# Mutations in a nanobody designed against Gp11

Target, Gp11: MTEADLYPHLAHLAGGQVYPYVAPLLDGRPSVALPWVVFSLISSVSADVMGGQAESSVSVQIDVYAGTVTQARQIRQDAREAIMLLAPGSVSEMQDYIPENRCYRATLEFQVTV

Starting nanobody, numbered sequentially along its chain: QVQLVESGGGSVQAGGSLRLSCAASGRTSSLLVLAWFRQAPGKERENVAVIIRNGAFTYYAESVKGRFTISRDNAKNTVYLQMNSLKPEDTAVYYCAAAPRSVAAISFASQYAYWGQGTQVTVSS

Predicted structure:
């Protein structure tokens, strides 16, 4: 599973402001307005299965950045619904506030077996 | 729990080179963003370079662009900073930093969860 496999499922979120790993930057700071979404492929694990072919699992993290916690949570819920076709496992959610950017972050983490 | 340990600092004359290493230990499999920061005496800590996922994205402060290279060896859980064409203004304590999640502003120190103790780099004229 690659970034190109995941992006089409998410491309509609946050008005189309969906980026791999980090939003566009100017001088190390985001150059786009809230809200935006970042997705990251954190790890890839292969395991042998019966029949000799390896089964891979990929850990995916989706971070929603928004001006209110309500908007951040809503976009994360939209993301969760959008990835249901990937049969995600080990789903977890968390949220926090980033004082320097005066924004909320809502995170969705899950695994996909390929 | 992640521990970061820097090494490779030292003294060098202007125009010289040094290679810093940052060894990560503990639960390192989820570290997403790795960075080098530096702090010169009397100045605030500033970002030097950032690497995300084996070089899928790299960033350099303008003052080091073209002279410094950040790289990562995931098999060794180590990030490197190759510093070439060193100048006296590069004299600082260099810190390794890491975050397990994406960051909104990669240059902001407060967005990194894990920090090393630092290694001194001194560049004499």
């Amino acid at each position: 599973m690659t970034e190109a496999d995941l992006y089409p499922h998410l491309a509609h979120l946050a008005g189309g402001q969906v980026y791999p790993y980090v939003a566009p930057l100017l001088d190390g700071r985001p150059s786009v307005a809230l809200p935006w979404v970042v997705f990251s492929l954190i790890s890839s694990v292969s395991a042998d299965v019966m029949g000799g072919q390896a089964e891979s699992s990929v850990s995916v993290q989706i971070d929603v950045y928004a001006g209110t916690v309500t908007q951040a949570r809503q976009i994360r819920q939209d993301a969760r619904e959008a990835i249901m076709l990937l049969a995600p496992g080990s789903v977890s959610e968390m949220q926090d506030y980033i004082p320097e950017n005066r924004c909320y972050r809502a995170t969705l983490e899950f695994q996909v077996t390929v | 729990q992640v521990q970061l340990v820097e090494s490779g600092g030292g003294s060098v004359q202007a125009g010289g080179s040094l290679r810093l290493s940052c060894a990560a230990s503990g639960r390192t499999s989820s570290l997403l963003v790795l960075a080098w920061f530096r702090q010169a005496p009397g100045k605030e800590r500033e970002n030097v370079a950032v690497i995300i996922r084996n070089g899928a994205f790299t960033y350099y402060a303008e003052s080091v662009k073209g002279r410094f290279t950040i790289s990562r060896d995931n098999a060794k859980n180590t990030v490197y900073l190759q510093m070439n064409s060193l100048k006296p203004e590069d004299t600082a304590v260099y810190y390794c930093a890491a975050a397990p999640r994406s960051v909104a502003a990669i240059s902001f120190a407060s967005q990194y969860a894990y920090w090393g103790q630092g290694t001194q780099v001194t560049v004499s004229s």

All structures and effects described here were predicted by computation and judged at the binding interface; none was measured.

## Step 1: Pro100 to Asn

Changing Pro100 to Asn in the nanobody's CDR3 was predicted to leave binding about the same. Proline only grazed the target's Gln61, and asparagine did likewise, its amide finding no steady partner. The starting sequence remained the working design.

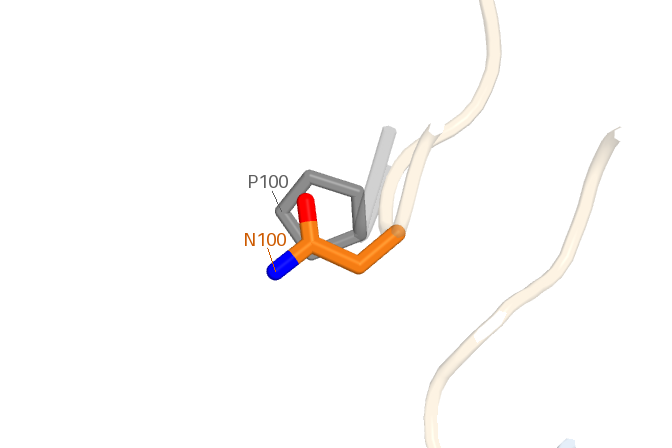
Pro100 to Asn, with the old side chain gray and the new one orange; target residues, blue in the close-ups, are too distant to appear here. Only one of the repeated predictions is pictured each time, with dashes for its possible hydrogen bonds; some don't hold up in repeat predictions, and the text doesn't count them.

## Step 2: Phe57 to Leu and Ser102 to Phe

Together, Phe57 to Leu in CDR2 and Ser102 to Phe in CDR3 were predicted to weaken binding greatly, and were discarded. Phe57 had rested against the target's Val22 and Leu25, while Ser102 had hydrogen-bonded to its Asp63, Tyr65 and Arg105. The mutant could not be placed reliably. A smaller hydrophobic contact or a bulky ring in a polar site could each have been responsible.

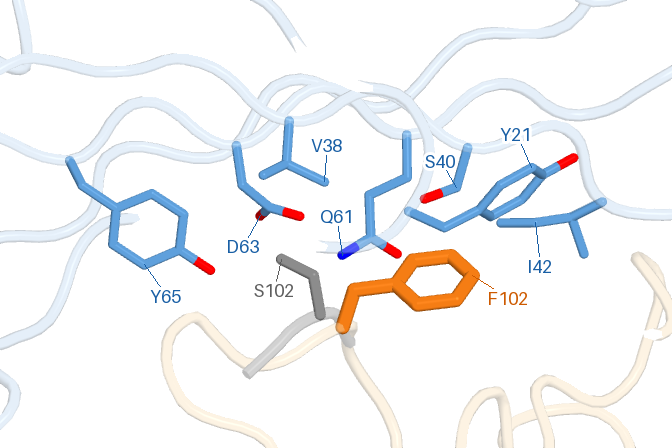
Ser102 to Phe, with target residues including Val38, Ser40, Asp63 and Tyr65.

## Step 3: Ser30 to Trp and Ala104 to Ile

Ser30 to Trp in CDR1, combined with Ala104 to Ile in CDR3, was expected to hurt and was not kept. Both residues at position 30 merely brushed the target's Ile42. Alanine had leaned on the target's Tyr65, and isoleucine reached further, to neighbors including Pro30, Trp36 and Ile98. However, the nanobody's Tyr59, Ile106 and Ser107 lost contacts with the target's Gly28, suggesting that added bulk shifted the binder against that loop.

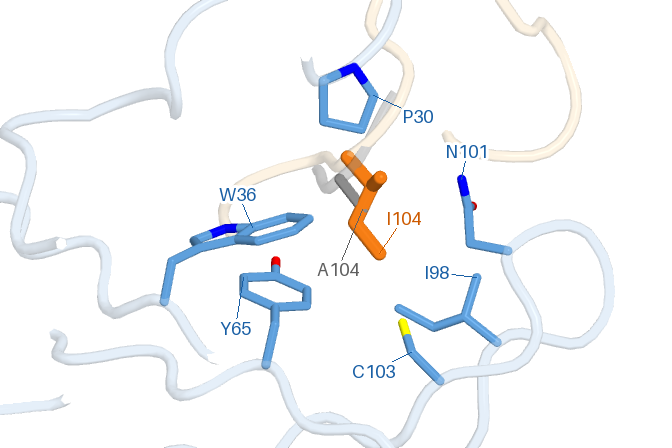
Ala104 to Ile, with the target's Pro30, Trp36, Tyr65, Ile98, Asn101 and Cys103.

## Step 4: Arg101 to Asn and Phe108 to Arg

YOUR TASK:
Counting every line that holds the string "chain", give the total for the data above and nothing else.

RESPONSE TO THIS EXERCISE:
2